One of the biggest achievements of this module was successful yeast-mediated induction of blood agglutination. Yeast cells (transformed EBY100 cells) used in this experiment were displaying scFv against the Human Antigen A (HuA). Yeast cells that served as a negative control were the exactly same cells (EBY100), but without anti-HuA display plasmid. Donor of the blood had A+ blood group. Our modified yeast cells could therefore interact with the antigen A on the surface of the red blood cells. The experiment proved capability of the modified yeast cells to agglutinate blood. This reaction should be at the very end of the signal transduction pathway and formation of blood clumps in a blood sample should indicate the presence of the particular cancer cells.

The master experiment

Module 3 - Master experiment results show modest activation in mixed cultures with induced location tag display. Two repeated experiments were performed and compared to pure cultures. Signaling pathway activity in mixed cultures was greater than the linear combination of activities measured in the pure cultures.

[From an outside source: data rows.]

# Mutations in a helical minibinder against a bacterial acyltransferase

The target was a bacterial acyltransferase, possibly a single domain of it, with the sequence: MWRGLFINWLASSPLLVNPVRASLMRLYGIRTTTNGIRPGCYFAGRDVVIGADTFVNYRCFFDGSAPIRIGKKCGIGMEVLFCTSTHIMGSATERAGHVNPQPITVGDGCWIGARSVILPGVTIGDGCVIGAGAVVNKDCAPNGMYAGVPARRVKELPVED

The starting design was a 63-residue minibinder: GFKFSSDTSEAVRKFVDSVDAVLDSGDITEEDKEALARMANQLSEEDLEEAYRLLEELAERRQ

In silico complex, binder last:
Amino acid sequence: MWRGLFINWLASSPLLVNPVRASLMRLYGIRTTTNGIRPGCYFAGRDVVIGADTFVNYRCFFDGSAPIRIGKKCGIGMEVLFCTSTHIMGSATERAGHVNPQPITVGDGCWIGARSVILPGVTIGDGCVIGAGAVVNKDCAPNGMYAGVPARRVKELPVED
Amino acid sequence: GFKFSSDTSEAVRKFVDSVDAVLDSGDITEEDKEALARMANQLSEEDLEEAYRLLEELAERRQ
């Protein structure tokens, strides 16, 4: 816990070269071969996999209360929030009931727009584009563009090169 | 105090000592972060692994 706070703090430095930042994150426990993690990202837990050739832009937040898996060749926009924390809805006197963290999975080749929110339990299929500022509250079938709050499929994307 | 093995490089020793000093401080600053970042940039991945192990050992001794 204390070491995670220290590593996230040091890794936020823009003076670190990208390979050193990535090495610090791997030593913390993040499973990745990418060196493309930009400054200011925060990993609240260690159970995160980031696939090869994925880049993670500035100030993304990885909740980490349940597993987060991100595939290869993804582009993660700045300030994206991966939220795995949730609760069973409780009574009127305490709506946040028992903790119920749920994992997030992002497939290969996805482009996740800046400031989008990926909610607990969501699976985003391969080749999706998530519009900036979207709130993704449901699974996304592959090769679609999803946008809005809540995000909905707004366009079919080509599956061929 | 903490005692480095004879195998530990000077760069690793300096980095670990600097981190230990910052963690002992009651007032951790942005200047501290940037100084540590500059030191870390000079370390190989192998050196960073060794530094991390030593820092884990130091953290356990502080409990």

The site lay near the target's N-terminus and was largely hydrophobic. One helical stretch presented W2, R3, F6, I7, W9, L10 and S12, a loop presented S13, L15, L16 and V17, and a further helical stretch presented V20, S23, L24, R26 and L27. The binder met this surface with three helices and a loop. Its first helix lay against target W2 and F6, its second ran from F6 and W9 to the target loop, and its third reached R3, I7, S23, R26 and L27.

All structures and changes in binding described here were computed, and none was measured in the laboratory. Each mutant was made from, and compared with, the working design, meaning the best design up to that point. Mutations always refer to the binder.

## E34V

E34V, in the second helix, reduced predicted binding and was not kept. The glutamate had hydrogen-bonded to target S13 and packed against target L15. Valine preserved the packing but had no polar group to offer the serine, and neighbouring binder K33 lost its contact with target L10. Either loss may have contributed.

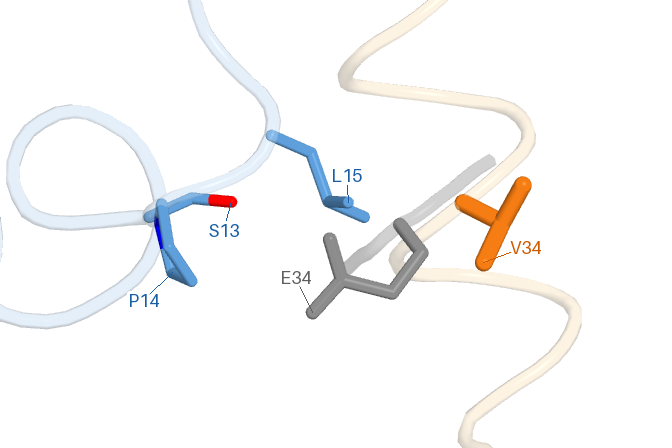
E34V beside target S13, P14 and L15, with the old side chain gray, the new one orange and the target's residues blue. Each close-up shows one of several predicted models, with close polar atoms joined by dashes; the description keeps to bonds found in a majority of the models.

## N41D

Influence of the relative position of the yeast cells to each other on the pheromone pathway signal transduction was examined in our last experiment. Two different yeast strains were used. The first type displayed Anti-EpCAM scFvs on its surface and also produced wild-type mating pheromones after the induction with copper sulfate solution. The second type displayed EpCAM proteins on its surface and also had a reporter plasmid that could react to concentrations of wild-type mating pheromone in the environment by GFP production. In other words, fluorescence was dependent on the concentration of wild-type mating pheromone in the proximity of the reporter yeast cell.

This experiment confirmed that the fluorescence of the reporter type yeast cells is indeed dependent on the activation with a mating pheromone. It also suggested that clumping dependent on the expression of complementary proteins helps this activation. Yeast cells with a reciprocal affinity for each other should stay close, and thus the frequency and intensity of the signal should increase. We observed this exact mechanism that was dependent on the display of complementary proteins on the yeast cell surface. Yeast cells that were unable to bind each other showed a decreased intensity of fluorescence.

References

1. ↑ Zhao, H.,Shen, Z.-M., Kahn, P. C. and Lipke, P. N. (2001). Interaction of α-Agglutinin and a-Agglutinin, Saccharomyces cerevisiae Sexual Cell Adhesion Molecules. Journal of Bacteriology, 183(9), 2874–2880. doi:10.1128/JB.183.9.2874-2880.2001
2. ↑ Lipke, P. N. and Kurjan, J. (1992). Sexual agglutination in budding yeasts: structure, function, and regulation of adhesion glycoproteins. Microbiology and Molecular Biology Reviews, 56(1), 180-194.
3. ↑ Boder, E. T. and Wittrup, K. D. (1997). Yeast surface display for screening combinatorial polypeptide libraries. Nature Biotechnology, 15, 553-557. doi:10.1038/nbt0697-553
4. ↑ Baird, C. et al. (2012). Yeast Display scFv Antibody Library User’s Manual. Richland, WA: Pacific Northwest National Laboratory.
5. ↑ Wasilenko, J. L. et al. (2010). Cell Surface Display of Highly Pathogenic Avian Influenza Virus Hemagglutinin on the Surface of Pichia Pastoris Cells Using alpha-Agglutinin for Production of Oral Vaccines. Biotechnology Progress, 26(2), 542-547. doi:10.1002/btpr.343.